Executive Summary: From “Panic” to “Paralysis”
If November was defined by the violent repricing of assets, December is being defined by silence. The global crypto market has shifted from a chaotic sell-off into a deep “Holiday Freeze.” As of December 15, the massive capital flight has stabilized, but it has been replaced by a liquidity vacuum.
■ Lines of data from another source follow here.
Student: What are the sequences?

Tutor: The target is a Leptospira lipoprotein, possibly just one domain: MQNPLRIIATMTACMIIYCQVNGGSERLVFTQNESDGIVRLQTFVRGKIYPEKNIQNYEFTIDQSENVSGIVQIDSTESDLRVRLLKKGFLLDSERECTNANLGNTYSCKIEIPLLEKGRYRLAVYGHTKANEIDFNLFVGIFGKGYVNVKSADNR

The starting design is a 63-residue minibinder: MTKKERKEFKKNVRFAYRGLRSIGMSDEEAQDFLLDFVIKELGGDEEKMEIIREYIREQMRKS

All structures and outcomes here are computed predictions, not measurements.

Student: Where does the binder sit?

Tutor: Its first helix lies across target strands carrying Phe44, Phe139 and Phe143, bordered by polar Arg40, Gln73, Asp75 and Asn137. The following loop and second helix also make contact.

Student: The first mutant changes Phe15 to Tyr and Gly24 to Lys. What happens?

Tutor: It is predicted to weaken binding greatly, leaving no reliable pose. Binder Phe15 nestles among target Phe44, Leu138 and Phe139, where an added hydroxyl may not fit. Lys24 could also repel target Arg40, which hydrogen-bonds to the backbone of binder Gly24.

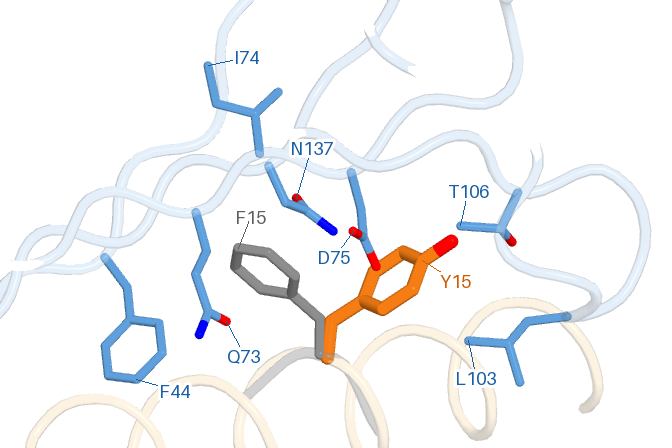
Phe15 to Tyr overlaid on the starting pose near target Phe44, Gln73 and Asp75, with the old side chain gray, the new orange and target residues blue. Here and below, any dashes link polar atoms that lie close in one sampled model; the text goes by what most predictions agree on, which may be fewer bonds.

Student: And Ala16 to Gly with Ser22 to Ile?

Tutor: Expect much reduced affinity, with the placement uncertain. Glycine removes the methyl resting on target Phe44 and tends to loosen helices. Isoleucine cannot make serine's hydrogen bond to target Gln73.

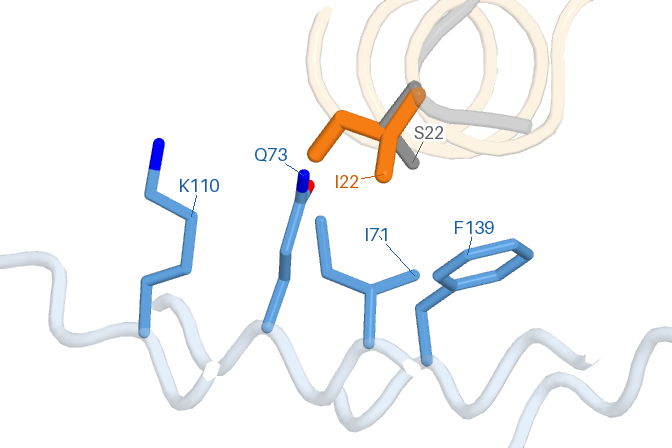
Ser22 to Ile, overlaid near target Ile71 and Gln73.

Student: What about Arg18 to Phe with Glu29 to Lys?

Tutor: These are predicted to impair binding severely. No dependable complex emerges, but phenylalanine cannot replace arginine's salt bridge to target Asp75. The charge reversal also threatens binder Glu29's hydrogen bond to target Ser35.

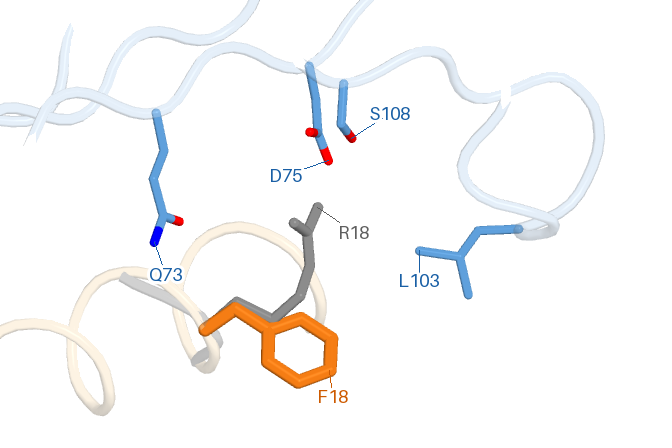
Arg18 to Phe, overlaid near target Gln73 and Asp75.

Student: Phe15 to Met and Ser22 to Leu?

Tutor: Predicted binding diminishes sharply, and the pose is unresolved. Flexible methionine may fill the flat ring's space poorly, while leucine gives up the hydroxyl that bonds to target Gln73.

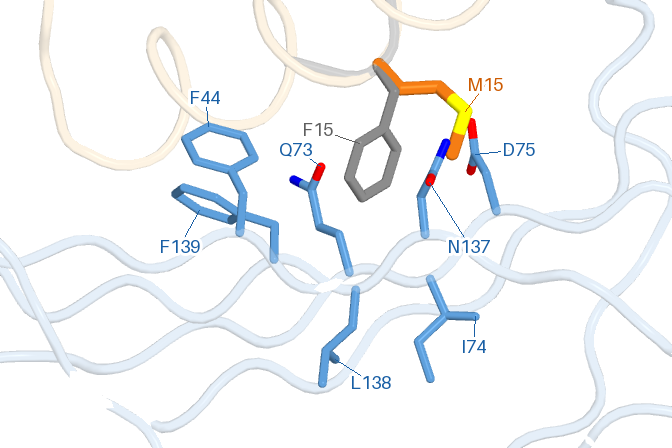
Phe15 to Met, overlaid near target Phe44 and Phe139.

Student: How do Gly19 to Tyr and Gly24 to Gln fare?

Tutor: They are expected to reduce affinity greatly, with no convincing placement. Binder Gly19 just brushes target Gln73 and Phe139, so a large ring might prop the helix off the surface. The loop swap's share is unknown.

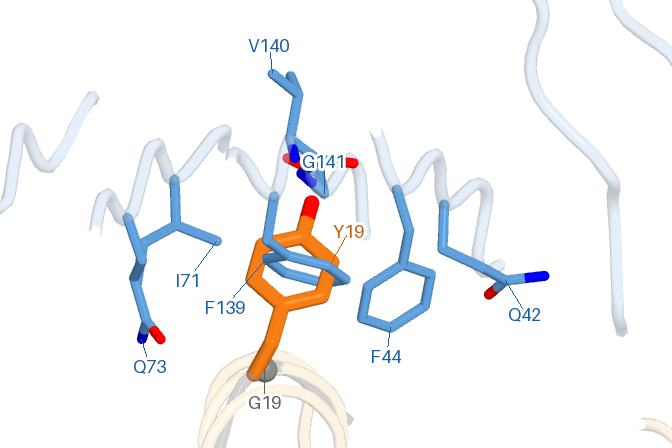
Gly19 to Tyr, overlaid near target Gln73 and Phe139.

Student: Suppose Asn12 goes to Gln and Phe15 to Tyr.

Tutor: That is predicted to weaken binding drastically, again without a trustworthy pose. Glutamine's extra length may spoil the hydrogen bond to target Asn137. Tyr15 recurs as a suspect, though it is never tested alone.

Bitcoin, trading at $89,824, is no longer crashing—it is waiting.
Table Of Content
This report updates our previous “De-Risking” thesis with the latest data: A staggering 38.36% collapse in 24-hour trading volume confirms that institutional desks have effectively closed their books for 2025. The “Great De-Risking” is complete; the “Great Waiting Game” for 2026 has begun.
The Macro Silence
The “Macroeconomic Maelstrom” described in our previous reports has settled into an uneasy truce. The Federal Reserve’s policy paralysis continues, but the market has priced in the uncertainty.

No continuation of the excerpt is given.